Anyway, a very nicely made very attractive product and some good, quite subtle colours.

This weekend you can buy one of these presses at 20% off our normal price. Tell us who you are if coming into the shops, or use code LACAFE20 if shopping online.

One thing to remember about the caffeine content of coffee is that the longer you steep the coffee grounds in water, the greater the amount of caffeine is extracted. 

This is why an Espresso is probably the lowest percentage of caffeine (typically 7-8%) that you will drink. 

And coffee made in a coffee press can have as much as 70% extraction of caffeine.
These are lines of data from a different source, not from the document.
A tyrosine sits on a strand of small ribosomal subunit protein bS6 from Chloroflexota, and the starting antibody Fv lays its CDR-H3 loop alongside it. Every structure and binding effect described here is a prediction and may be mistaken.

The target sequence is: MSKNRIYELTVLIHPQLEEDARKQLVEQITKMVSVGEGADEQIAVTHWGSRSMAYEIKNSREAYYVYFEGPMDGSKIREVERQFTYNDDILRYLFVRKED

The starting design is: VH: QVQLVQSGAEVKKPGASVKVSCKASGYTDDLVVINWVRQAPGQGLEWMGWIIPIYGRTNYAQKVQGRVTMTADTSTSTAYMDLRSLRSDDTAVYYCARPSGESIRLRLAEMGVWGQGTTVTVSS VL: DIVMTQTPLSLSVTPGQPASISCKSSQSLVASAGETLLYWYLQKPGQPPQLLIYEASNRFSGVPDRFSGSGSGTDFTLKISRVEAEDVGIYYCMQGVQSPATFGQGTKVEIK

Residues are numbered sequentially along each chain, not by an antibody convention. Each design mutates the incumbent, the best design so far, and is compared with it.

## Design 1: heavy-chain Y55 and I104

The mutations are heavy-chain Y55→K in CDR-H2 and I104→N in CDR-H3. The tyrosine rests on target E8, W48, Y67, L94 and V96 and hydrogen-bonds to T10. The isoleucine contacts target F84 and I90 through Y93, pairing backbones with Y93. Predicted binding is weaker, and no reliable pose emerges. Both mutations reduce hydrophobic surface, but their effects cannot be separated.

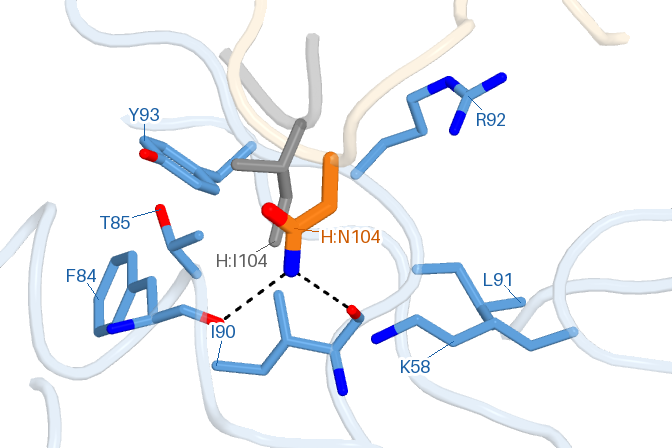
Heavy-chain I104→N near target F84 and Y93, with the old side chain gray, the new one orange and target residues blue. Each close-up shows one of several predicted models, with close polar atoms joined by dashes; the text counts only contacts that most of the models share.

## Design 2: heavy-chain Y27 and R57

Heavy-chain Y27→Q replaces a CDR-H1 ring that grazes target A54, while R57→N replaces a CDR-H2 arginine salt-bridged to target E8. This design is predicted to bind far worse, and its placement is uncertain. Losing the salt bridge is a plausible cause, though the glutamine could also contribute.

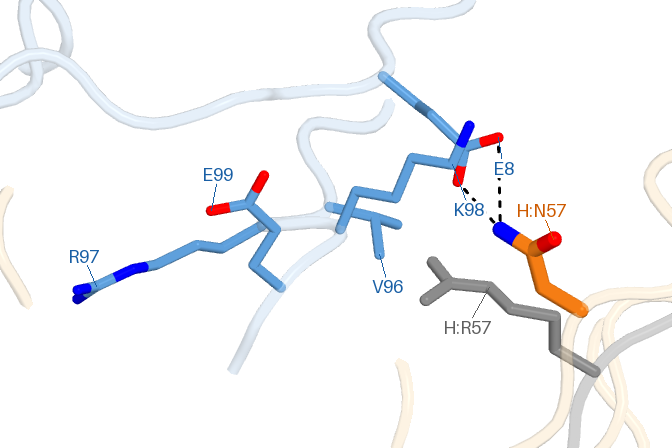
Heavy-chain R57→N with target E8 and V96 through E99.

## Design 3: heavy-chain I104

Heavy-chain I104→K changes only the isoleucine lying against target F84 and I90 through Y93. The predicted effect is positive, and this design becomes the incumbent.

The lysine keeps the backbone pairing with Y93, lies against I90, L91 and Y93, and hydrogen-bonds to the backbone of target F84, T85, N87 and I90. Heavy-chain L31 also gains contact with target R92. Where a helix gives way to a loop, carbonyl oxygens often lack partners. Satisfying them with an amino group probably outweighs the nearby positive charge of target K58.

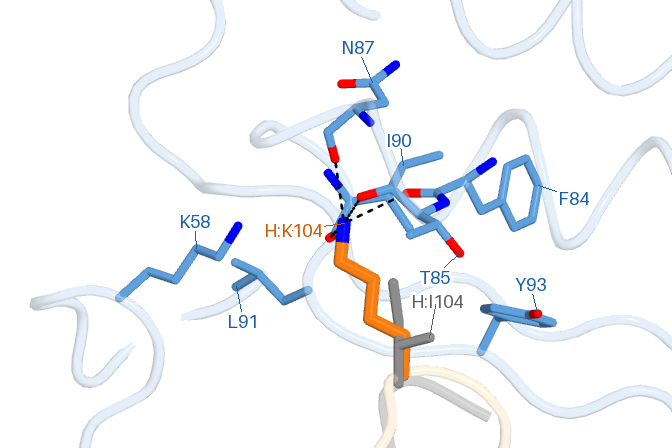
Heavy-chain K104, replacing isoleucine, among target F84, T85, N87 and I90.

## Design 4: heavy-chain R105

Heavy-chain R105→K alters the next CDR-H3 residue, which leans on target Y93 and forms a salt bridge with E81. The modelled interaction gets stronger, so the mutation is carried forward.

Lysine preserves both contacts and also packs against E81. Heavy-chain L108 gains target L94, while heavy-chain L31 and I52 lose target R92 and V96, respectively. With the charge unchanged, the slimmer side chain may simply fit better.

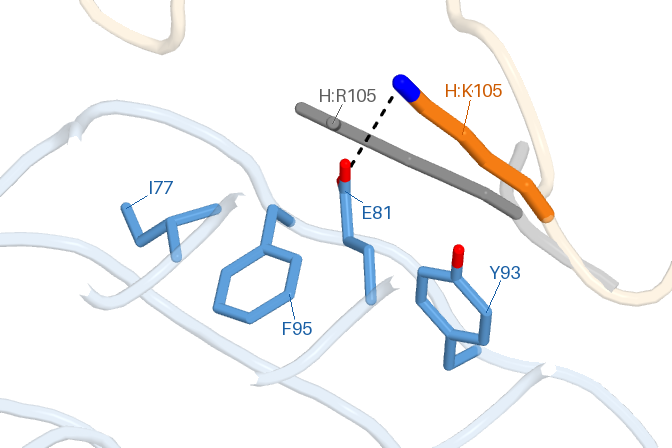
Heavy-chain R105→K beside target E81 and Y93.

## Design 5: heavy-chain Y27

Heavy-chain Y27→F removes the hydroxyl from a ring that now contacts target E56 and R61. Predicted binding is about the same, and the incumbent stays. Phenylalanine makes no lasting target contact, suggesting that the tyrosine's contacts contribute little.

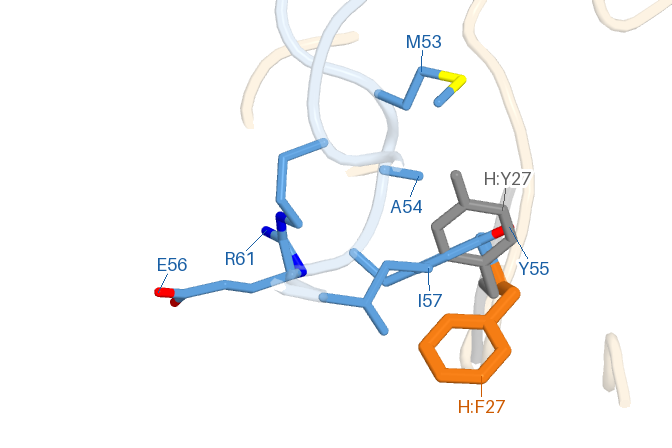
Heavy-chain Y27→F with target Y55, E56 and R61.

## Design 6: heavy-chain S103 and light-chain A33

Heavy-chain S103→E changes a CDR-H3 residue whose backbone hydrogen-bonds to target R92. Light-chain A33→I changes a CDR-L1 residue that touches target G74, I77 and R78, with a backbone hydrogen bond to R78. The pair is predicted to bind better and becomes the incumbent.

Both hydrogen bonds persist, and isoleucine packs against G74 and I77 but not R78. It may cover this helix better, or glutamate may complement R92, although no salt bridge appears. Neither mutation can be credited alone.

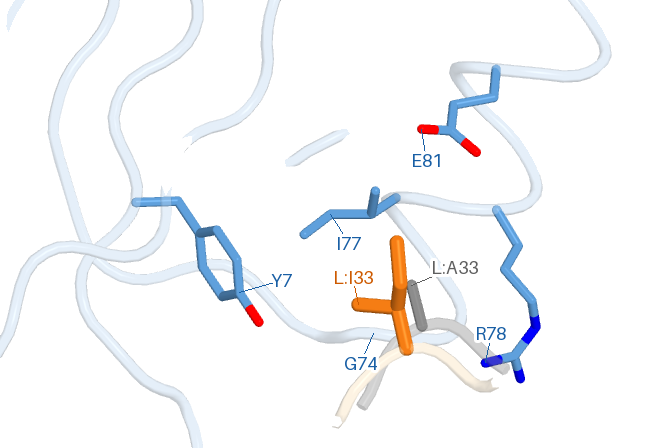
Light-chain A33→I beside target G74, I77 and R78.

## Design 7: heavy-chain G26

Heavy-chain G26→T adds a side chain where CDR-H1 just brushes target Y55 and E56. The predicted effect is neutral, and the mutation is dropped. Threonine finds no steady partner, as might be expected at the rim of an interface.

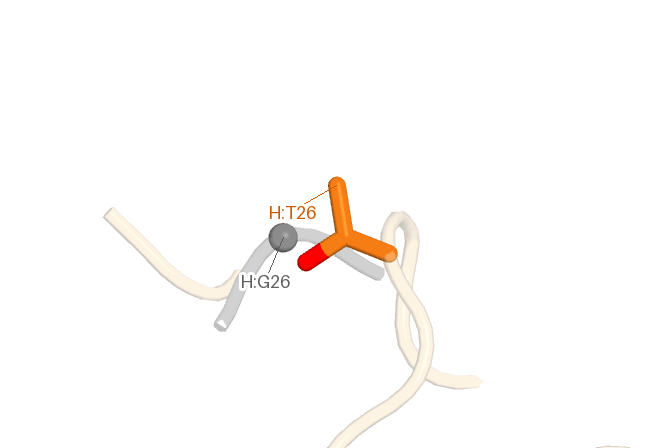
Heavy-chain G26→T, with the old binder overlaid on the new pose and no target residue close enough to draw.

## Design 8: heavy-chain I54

So, depending on your love of caffeine, it may be best not to leave your coffee steeping for hours.

The last word this week, goes to one of my favourite artists.

"Apart from painting and gardening, I’m no good at anything…"

Claude Monet

Monet was a specialist, only any good at two things.
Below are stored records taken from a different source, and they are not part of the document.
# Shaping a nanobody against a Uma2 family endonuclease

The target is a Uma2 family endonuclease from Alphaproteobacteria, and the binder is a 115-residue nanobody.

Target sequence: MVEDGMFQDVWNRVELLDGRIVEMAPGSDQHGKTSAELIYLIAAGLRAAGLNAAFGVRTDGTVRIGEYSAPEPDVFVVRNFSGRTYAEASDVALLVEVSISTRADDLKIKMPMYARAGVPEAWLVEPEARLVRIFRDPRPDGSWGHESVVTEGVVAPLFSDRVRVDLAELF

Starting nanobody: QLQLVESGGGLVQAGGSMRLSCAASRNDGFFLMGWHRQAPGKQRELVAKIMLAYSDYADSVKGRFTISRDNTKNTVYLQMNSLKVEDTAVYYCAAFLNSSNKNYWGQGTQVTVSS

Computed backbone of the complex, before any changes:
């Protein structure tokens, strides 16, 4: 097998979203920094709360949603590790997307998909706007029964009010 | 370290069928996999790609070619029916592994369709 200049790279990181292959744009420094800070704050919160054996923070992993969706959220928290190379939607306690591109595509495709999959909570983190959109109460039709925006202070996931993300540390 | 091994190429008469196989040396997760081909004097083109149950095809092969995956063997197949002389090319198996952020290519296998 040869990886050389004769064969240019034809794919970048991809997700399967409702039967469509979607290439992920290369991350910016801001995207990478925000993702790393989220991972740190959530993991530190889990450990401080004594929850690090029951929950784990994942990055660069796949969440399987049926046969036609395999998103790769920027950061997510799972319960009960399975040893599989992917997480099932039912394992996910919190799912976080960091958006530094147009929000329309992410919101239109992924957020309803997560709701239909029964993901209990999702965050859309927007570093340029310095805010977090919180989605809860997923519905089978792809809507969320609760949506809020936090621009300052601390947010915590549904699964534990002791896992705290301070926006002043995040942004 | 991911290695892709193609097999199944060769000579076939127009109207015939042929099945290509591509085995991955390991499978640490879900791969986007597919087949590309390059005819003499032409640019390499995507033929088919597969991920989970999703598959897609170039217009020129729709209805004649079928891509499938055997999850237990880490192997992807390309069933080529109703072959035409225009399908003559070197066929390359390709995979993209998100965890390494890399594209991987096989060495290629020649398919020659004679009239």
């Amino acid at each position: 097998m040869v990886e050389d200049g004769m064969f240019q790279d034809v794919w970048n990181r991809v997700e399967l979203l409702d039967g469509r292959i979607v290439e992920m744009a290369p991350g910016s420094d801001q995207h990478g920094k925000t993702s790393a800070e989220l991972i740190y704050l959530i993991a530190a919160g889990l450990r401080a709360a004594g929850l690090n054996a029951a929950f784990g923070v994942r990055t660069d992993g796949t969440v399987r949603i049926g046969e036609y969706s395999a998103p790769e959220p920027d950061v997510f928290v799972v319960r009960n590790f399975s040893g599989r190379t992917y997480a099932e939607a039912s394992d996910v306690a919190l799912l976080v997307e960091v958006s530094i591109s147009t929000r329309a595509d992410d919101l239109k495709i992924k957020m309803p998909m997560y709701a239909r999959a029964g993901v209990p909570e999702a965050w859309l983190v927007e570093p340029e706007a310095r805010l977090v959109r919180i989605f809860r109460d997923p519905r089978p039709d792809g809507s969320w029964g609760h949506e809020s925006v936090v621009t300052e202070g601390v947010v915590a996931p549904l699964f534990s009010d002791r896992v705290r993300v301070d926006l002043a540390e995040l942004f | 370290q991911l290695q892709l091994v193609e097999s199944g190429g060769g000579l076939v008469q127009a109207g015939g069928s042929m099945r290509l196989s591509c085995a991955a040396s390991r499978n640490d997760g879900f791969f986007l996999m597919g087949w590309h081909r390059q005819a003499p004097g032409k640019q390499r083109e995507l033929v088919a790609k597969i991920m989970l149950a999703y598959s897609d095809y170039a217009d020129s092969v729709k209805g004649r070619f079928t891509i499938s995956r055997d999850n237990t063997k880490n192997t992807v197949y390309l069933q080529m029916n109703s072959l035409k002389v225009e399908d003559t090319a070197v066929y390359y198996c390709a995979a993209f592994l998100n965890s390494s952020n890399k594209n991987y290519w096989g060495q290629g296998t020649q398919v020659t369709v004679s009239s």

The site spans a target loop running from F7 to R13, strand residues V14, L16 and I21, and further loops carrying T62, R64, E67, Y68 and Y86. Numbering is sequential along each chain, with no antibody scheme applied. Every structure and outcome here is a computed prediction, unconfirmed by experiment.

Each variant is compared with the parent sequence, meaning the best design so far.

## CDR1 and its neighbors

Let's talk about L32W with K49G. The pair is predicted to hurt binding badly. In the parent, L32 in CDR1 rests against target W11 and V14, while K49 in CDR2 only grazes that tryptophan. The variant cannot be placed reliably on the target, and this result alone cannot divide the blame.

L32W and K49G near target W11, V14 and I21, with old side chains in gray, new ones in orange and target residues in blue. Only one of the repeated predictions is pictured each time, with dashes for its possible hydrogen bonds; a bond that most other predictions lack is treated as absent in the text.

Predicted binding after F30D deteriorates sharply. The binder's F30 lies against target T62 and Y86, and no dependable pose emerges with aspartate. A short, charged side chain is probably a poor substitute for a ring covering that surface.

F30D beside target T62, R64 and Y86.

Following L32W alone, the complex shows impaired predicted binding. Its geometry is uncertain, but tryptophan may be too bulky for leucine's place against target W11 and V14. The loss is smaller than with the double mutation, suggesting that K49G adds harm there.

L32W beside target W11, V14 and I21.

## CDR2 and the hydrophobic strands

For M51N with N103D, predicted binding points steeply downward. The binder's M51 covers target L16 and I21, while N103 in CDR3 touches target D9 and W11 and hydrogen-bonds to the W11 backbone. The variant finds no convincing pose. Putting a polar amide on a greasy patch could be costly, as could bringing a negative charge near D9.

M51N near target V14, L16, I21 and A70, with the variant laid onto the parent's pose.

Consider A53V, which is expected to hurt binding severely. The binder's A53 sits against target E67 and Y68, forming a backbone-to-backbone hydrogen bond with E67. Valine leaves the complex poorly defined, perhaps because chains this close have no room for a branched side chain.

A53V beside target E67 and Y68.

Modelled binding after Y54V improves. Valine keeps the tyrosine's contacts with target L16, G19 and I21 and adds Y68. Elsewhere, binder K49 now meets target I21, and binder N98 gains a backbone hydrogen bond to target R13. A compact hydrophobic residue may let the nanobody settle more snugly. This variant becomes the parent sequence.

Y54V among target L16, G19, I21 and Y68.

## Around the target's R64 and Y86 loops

This reminds me of a shrewd observation that Jimmy Carr made in an interview a year or so ago. “…maybe schools teach us the wrong thing”, he said  “They teach us to be allrounders, but unfortunately the world doesn’t reward all rounders”.

He continued, “Maybe we need to specialise more, do more of what we really enjoy and are really good at”.
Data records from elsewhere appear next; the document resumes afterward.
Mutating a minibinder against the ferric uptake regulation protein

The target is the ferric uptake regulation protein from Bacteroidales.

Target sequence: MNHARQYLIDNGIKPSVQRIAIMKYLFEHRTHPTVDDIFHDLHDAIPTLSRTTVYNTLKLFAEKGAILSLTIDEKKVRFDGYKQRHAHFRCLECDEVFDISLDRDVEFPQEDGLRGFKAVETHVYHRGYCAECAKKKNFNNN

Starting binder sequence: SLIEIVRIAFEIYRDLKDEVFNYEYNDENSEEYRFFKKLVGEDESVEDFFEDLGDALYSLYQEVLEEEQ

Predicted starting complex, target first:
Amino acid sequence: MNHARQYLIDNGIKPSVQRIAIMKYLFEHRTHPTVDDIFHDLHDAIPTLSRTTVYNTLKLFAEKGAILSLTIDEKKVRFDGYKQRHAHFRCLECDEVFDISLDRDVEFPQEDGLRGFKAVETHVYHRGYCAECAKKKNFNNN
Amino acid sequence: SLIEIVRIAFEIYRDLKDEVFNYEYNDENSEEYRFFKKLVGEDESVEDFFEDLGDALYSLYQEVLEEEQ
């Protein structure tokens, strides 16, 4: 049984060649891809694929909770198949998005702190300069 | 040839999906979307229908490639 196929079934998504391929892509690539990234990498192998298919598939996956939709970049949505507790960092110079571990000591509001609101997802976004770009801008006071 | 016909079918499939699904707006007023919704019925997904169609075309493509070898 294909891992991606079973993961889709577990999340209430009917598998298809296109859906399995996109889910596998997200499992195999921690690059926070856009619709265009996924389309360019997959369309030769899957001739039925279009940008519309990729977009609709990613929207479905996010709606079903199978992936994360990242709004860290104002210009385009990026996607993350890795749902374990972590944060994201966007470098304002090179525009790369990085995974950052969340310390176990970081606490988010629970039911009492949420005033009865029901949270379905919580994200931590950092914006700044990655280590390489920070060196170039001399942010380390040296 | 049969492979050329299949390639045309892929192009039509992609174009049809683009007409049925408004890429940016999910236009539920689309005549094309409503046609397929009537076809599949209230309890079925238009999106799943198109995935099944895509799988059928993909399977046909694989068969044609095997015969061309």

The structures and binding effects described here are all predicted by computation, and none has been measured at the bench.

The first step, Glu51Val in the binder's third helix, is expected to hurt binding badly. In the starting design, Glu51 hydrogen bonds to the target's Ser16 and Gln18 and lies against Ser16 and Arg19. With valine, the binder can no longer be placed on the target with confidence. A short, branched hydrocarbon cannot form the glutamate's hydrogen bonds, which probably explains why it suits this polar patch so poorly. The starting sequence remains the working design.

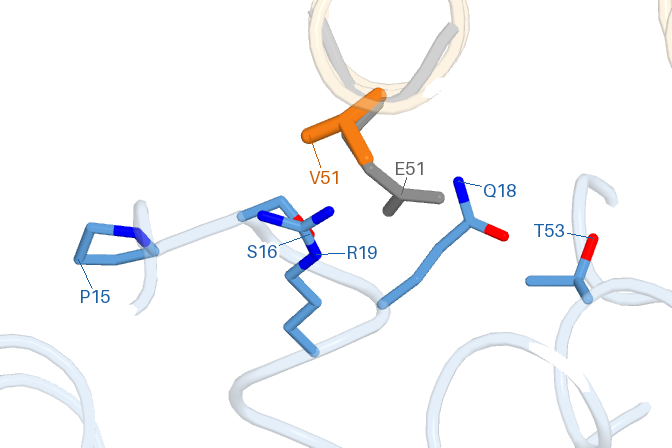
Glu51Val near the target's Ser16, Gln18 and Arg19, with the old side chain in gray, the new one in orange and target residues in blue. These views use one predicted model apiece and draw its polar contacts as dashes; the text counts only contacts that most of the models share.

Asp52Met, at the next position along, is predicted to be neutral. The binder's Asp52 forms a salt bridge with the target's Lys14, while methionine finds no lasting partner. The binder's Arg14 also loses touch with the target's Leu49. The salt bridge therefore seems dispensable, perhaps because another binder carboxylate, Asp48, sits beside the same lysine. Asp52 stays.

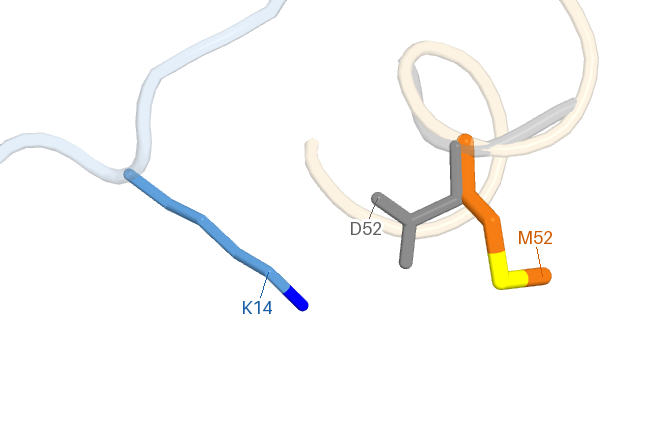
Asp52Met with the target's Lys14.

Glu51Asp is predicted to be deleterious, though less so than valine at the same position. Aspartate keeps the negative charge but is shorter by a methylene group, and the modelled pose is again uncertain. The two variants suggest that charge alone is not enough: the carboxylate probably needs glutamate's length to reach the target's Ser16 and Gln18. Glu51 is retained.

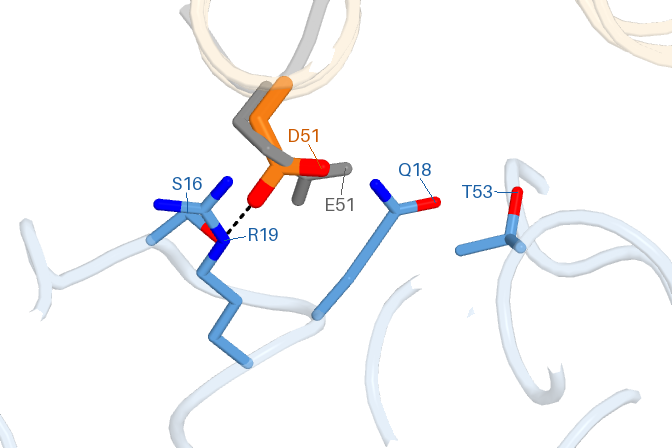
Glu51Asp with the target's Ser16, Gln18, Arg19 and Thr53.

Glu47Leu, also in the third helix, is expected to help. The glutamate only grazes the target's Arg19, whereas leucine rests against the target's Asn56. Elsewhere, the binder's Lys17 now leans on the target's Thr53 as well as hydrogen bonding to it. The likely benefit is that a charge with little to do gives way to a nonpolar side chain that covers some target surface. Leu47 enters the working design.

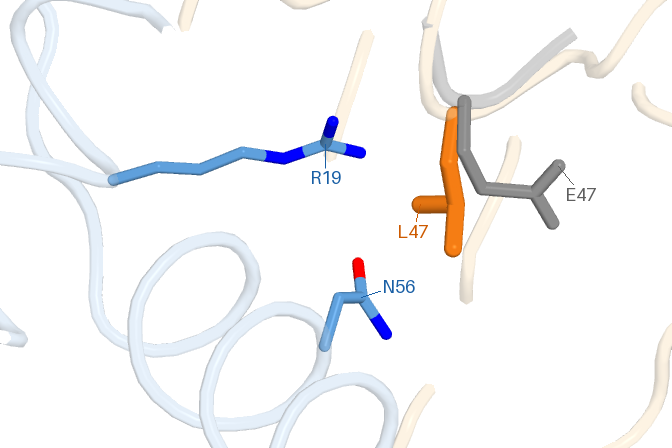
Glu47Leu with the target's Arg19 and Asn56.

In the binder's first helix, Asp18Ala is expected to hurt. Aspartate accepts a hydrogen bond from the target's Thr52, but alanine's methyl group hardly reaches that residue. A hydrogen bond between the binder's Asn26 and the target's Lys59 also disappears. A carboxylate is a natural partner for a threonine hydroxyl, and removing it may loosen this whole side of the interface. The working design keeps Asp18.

It may well be that you completely disagree with him, and me, on this point, but from my experience of life so far, if I hadn’t been given this company to play with, firstly I don’t know what I might have done in life. And secondly, I wouldn’t have discovered that I actually quite liked people*

And to my utter surprise, I am really enjoying learning how to lead them. Leadership, teamwork and people skills don’t seem to be a priority in modern education, and certainly weren’t in the past.   Rather than teaching children technical skills, that are obsolete by the time they reach the workplace, maybe these ‘soft’ skills might be of more genuine, lasting value?  

* I was a rather antisocial so and so, until I married Babette!


I hope you have a pleasant and peaceful weekend.